ただし固定端の梁は不静定架構に該当するため単純な力のつり合いからでは解くことができませんのでわかりやすく解説していきたいと思います!

両端固定梁の集中荷重のM図・Q図??

スポンサーリンク

両端固定梁・集中荷重の曲げモーメント・せん断力

両端固定梁・集中荷重の曲げモーメントM・せん断力Qを式で表すと

[両端固定梁・集中荷重の中央曲げモーメント]
\(M_{C}=\dfrac{PL}{8}\)

[両端固定梁・集中荷重の端部曲げモーメント]

\(M_{E}=\dfrac{PL}{8}\) (※中央曲げモーメントと向きは逆)

[両端固定梁・集中荷重のせん断力]
\(Q=\dfrac{P}{2}\)

P:集中荷重
L:梁の長さ

両端固定梁・集中荷重の曲げモーメント・せん断力の応用

両端固定梁・集中荷重における荷重の作用点が中央でない場合の曲げモーメントM・せん断力Qを式で表すと

[両端固定梁・集中荷重の曲げモーメント]
\(M_{A}=\dfrac{Pab^2}{L^2}\)

\(M_{B}=\dfrac{Pa^2b}{L^2}\)

[両端固定梁・集中荷重のせん断力]
\(R_{A}=\dfrac{Pb^2}{3a+b}\)

\(R_{B}=\dfrac{Pa^2}{3b+a}\)

P:集中荷重
L:梁の長さ
a,b:梁端部からの長さ

両端固定梁・集中荷重の曲げモーメント図

両端固定梁・集中荷重の曲げモーメント図を描く方法は

  1. 反力を求める
  2. \(M(x)\) の式を求める
  3. たわみ曲線の方程式\(\frac{d^2y}{dx^2}=-\frac{M}{EI}\)を使う
  4. 引張側にモーメント\(M(x)\) のグラフを描く

まずは反力を求めます。鉛直反力をR1とし、モーメント反力をM1としたとき両端固定梁・集中荷重の反力は

\(R_{1}=\dfrac{P}{2}\)

反力から\(x\)進んだところでの\(M(x)\) の式は

\(M(x)=M_{1}-R_{1}x=M_{1}-\dfrac{Px}{2}\) …(1)式

つぎにたわみ曲線の方程式\(\frac{d^2y}{dx^2}=-\frac{M}{EI}\)を使います。

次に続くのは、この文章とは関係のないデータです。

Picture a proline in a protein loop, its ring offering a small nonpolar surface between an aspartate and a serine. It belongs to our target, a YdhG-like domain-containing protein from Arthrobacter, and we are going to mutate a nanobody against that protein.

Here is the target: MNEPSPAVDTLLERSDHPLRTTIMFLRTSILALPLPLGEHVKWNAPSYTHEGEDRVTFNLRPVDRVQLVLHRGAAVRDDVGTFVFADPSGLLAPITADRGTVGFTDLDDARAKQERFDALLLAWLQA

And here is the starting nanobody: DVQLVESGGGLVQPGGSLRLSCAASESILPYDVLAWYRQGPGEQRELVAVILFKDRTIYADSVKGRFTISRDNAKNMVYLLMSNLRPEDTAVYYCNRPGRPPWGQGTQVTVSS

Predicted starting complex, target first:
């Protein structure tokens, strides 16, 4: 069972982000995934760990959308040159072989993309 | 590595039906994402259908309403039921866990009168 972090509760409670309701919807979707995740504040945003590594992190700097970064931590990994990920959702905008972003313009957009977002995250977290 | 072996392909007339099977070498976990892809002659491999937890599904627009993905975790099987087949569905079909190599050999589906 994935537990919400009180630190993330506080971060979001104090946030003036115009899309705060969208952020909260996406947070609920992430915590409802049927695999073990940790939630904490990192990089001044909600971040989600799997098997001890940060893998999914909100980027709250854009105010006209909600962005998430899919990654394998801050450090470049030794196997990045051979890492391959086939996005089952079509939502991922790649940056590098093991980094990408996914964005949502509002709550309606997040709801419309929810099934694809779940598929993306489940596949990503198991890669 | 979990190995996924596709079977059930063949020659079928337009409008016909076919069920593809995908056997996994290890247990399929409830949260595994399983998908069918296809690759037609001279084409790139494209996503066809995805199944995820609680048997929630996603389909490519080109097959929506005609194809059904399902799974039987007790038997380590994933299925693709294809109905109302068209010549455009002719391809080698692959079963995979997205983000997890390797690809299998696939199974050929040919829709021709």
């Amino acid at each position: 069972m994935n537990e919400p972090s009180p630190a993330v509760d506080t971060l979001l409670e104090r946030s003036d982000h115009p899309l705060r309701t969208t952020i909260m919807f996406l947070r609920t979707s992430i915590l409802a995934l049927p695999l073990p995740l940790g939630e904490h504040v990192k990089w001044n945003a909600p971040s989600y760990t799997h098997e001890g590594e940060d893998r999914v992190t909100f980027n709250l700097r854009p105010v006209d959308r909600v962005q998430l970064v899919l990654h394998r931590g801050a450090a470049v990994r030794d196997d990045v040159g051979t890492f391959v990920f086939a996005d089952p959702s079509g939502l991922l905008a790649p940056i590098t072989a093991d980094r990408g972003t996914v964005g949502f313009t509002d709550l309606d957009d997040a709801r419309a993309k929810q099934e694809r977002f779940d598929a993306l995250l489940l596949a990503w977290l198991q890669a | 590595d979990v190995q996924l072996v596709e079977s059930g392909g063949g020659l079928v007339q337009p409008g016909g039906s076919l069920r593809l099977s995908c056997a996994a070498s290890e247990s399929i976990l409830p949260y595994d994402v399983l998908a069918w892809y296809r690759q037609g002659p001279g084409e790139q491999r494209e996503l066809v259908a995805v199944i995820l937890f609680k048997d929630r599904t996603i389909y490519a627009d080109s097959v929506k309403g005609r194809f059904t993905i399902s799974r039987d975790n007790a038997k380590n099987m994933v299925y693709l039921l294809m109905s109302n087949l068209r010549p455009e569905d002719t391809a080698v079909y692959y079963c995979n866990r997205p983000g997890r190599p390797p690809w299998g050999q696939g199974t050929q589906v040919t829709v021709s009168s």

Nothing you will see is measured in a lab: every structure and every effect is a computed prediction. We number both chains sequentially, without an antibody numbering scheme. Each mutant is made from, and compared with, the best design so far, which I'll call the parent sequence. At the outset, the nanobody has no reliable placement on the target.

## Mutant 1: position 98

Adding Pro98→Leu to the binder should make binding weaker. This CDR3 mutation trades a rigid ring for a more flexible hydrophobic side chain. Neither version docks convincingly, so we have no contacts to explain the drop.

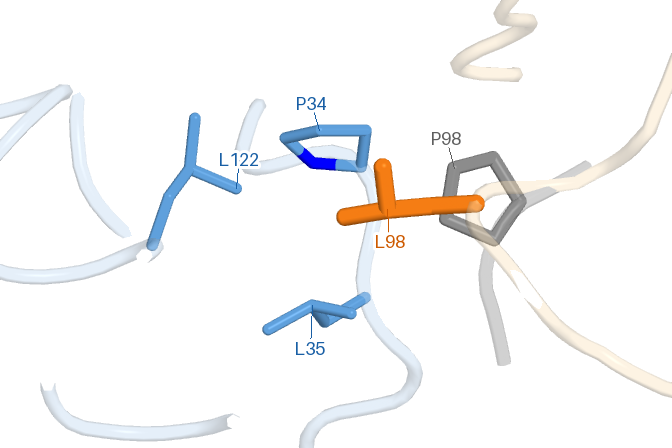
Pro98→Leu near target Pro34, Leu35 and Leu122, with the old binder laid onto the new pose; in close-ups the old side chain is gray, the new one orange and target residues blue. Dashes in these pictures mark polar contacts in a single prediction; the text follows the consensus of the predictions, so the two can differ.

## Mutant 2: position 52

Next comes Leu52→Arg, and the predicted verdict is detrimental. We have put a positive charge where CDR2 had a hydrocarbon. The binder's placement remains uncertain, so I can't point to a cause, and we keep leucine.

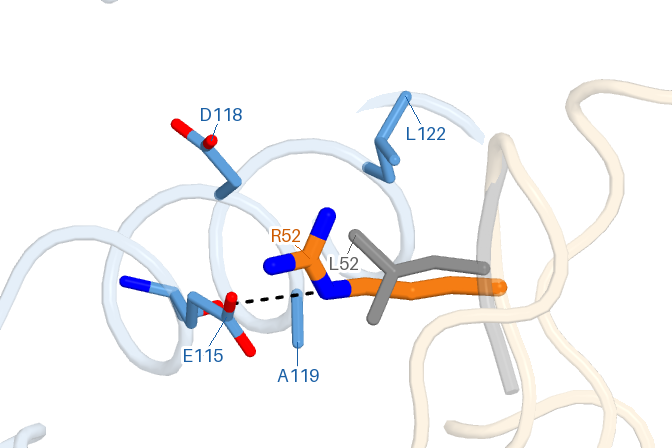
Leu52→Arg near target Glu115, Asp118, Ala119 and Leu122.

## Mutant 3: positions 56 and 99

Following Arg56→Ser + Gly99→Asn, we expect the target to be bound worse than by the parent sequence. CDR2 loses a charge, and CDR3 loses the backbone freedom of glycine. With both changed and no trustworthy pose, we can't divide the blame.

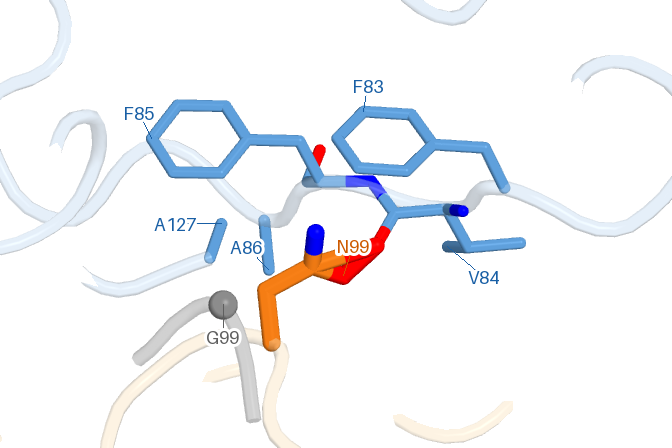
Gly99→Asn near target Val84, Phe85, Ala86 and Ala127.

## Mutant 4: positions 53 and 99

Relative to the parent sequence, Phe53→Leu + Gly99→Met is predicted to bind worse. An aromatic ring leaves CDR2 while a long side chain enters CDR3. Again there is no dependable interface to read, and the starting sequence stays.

たわみ曲線の方程式のMに先ほどのM(x)を代入すると

\(\dfrac{d^2y}{dx^2}=-\dfrac{Px/2-M_{1}}{EI}\)

たわみの曲線方程式を1回積分するとたわみ角、2回積分するとたわみになるので以下のように表せます。

\(\displaystyle \theta(x)=\frac{dy}{dx}=-\int(\frac{Px/2-M_{1}}{EI})dx\) …(2)式

\(\displaystyle \delta(x)=y=-\iint(\frac{Px/2-M_{1}}{EI})dxdx\) …(3)式

(2)式のたわみ角の積分を解くと

\(\theta(x)=-\dfrac{Px^2}{4EI}+\dfrac{M_{1}x}{EI}+c_{1}\)

このとき積分定数c1を忘れないようにしましょう

境界条件より端部\(x=0\)ではたわみ角が\(\theta=0\)となるので

\(c_{1}=0\) となり

\(\theta(x)=-\dfrac{Px^2}{4EI}+\dfrac{M_{1}x}{EI}\)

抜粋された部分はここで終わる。